**Work item:** Repeat the data that follows exactly, starting at the line with "P36→L near target P100 and Y102." and ending at the line with "Student: Would I54→L bind differently?", and leave out every picture.

(Stored items)
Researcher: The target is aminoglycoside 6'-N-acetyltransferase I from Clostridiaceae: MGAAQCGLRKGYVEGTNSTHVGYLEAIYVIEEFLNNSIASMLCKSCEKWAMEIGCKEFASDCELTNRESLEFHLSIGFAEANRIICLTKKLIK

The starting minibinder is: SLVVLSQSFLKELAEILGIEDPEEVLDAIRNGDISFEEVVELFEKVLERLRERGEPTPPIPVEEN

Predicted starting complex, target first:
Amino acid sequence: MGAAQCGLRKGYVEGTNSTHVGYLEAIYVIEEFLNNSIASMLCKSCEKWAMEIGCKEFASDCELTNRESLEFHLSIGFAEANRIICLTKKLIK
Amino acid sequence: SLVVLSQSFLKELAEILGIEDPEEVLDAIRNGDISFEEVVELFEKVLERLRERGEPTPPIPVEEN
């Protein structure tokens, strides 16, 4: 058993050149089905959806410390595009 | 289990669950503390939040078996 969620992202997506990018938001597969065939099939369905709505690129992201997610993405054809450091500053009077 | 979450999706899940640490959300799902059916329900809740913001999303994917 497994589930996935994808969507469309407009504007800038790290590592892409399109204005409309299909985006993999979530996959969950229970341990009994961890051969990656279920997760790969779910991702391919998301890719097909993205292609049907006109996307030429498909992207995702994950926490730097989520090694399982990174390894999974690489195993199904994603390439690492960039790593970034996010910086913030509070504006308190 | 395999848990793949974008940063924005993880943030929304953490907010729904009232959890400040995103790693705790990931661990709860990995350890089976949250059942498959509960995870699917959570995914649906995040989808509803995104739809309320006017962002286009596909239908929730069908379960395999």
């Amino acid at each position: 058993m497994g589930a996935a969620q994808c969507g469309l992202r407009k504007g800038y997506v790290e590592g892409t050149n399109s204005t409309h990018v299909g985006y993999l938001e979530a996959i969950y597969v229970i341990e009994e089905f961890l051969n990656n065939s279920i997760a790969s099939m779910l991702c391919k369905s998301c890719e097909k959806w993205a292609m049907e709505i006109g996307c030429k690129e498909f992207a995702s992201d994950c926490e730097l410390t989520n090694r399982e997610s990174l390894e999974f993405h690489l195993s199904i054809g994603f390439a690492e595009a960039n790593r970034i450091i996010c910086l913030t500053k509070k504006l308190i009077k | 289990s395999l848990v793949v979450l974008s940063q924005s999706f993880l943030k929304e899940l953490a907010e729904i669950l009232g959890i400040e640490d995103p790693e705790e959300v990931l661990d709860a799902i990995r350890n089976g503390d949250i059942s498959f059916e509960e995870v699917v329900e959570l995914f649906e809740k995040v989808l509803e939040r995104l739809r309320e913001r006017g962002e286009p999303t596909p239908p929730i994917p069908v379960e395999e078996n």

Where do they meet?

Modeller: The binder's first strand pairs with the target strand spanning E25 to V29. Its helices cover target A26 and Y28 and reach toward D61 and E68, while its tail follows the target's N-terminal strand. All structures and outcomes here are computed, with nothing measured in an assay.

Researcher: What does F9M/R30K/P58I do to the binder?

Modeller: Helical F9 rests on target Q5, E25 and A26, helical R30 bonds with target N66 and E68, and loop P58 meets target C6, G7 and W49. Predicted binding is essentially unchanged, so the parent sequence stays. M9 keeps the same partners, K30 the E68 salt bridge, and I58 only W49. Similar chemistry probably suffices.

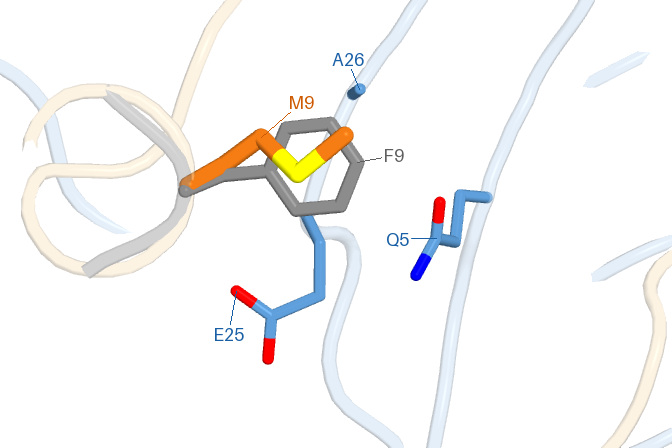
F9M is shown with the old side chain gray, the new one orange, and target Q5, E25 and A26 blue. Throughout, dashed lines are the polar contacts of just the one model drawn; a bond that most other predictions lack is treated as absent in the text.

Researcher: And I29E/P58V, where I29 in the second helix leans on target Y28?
---
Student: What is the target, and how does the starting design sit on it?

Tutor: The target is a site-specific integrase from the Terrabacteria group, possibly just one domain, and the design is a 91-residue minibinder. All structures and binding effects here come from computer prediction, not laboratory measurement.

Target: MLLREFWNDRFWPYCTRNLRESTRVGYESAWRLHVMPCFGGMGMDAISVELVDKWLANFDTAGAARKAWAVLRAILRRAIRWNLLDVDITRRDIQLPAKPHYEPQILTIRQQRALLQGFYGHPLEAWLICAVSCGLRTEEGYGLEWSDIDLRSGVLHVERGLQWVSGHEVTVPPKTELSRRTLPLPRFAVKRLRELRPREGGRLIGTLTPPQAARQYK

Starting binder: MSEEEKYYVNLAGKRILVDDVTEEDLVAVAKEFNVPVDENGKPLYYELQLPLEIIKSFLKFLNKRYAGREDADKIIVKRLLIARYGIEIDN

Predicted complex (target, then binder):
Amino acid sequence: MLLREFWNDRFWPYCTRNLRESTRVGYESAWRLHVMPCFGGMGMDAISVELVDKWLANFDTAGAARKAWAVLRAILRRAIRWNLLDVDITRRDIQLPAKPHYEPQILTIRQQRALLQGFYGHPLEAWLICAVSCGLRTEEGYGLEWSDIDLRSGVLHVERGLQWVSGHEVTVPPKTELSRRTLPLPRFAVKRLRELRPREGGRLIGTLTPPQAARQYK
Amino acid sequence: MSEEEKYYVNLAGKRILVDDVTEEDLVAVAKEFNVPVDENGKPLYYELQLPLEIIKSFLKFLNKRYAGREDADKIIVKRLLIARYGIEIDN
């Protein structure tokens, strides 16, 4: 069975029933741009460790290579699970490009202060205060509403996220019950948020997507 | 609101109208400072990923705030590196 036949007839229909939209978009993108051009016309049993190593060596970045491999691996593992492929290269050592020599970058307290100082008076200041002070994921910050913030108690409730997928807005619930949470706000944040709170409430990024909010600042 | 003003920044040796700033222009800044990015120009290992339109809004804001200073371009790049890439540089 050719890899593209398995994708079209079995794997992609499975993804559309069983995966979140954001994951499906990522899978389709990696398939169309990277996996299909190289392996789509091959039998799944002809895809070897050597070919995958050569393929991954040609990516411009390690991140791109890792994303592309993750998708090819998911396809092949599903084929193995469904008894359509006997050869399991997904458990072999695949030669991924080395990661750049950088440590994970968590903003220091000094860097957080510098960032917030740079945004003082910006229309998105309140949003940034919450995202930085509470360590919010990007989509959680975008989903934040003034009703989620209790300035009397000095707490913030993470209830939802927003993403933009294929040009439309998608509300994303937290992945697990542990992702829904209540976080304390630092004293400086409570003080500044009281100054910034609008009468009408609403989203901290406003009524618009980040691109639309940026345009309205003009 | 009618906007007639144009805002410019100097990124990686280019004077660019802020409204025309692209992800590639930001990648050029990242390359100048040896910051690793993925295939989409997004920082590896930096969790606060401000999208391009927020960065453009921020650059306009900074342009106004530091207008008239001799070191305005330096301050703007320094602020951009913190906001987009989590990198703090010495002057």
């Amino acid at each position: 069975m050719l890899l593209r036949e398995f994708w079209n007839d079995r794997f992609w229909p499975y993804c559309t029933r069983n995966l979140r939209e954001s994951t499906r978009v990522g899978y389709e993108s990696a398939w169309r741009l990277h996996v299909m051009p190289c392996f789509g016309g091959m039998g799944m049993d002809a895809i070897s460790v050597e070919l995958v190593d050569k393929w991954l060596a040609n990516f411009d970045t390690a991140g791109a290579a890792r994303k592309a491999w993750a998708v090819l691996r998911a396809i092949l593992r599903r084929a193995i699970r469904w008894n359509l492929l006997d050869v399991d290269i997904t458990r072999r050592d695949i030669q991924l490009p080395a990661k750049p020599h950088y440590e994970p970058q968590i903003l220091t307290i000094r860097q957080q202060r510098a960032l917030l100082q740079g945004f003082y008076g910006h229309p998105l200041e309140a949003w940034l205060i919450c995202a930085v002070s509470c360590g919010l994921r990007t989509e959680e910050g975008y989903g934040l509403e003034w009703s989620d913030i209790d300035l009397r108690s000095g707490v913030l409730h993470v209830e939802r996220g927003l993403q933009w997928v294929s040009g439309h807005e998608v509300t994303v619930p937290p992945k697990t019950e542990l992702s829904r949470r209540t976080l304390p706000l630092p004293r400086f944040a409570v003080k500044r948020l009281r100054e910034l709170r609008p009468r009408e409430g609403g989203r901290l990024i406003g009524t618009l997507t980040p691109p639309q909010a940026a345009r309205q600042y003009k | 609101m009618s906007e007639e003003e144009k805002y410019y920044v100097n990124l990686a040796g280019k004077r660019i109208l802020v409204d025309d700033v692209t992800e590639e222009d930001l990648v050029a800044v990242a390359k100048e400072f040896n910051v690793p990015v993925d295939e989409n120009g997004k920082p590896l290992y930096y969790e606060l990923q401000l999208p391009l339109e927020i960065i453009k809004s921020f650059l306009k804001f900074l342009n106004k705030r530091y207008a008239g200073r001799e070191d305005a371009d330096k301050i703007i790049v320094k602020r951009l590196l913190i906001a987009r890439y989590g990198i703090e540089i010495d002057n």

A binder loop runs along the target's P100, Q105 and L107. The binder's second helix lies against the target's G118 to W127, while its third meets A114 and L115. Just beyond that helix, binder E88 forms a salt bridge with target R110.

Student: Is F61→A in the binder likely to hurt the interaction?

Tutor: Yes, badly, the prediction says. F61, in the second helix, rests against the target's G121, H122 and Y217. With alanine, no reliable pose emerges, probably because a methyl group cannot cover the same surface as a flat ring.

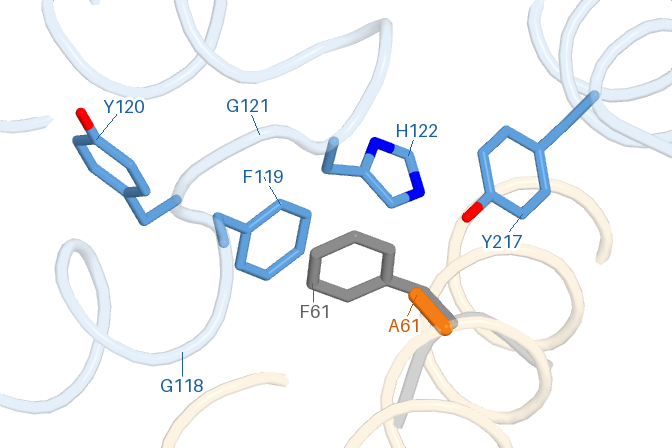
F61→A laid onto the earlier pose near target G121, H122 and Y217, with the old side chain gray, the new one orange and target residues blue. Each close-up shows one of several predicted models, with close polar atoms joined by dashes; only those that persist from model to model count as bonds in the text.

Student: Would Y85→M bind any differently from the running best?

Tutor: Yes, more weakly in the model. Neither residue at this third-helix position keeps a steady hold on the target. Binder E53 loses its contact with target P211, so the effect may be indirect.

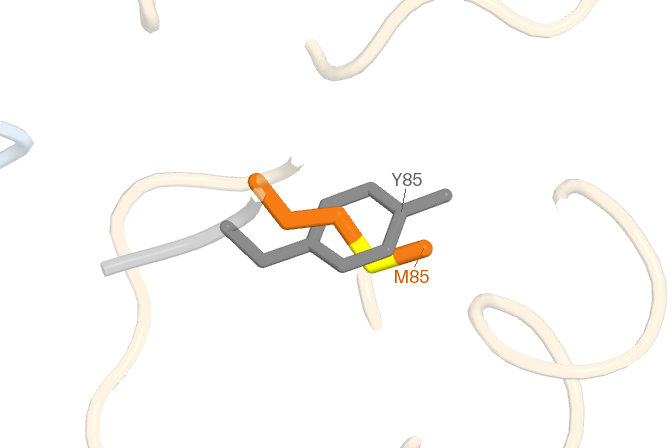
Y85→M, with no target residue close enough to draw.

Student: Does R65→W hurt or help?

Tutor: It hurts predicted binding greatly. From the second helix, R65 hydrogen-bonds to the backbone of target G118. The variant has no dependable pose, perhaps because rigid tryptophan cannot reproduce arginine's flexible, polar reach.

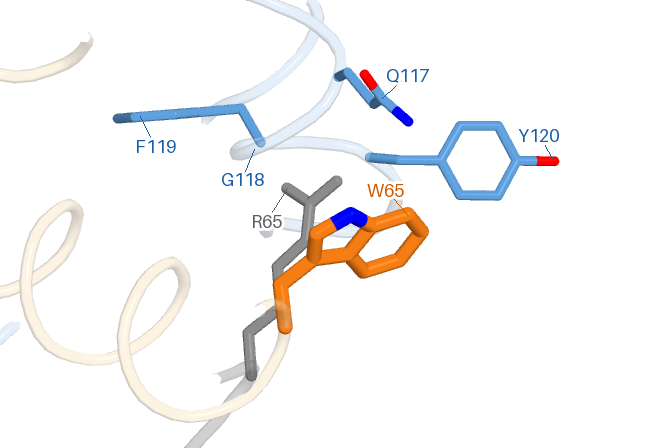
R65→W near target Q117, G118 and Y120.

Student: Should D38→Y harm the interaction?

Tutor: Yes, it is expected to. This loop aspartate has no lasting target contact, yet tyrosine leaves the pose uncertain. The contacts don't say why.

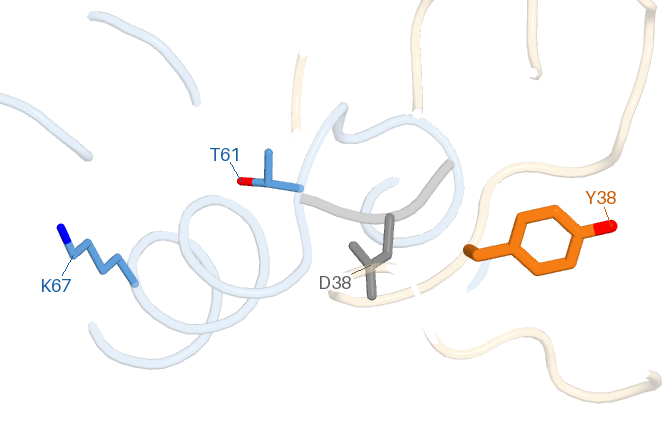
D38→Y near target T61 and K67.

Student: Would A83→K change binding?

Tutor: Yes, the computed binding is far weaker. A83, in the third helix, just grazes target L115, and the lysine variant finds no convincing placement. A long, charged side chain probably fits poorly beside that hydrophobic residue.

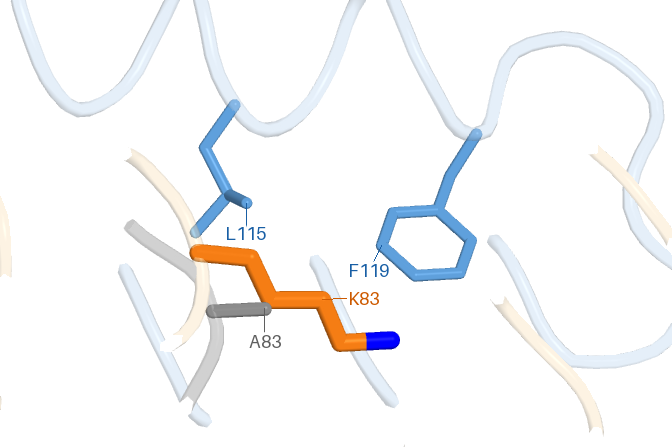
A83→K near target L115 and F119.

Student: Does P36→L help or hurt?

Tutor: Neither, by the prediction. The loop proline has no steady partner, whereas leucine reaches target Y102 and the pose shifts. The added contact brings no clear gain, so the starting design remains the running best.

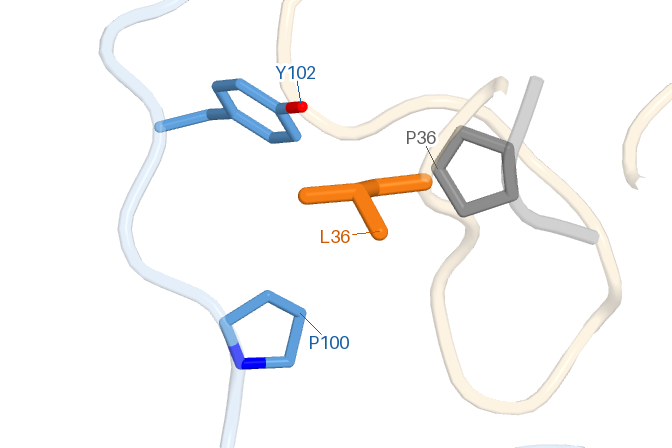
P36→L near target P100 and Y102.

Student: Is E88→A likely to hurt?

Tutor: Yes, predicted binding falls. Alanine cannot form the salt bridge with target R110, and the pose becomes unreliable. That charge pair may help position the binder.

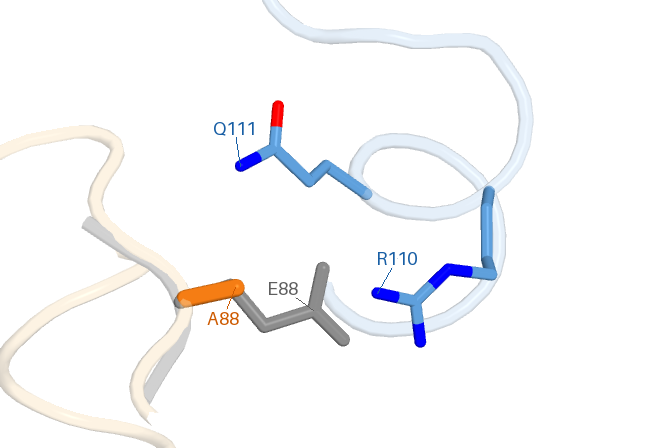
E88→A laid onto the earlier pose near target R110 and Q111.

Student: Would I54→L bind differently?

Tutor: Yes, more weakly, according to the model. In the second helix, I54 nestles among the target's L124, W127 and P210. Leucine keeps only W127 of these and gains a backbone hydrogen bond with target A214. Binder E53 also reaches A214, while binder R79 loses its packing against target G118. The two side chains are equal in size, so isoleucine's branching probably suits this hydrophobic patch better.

**Written solution:**
P36→L near target P100 and Y102.

Student: Is E88→A likely to hurt?

Tutor: Yes, predicted binding falls. Alanine cannot form the salt bridge with target R110, and the pose becomes unreliable. That charge pair may help position the binder.

E88→A laid onto the earlier pose near target R110 and Q111.

Student: Would I54→L bind differently?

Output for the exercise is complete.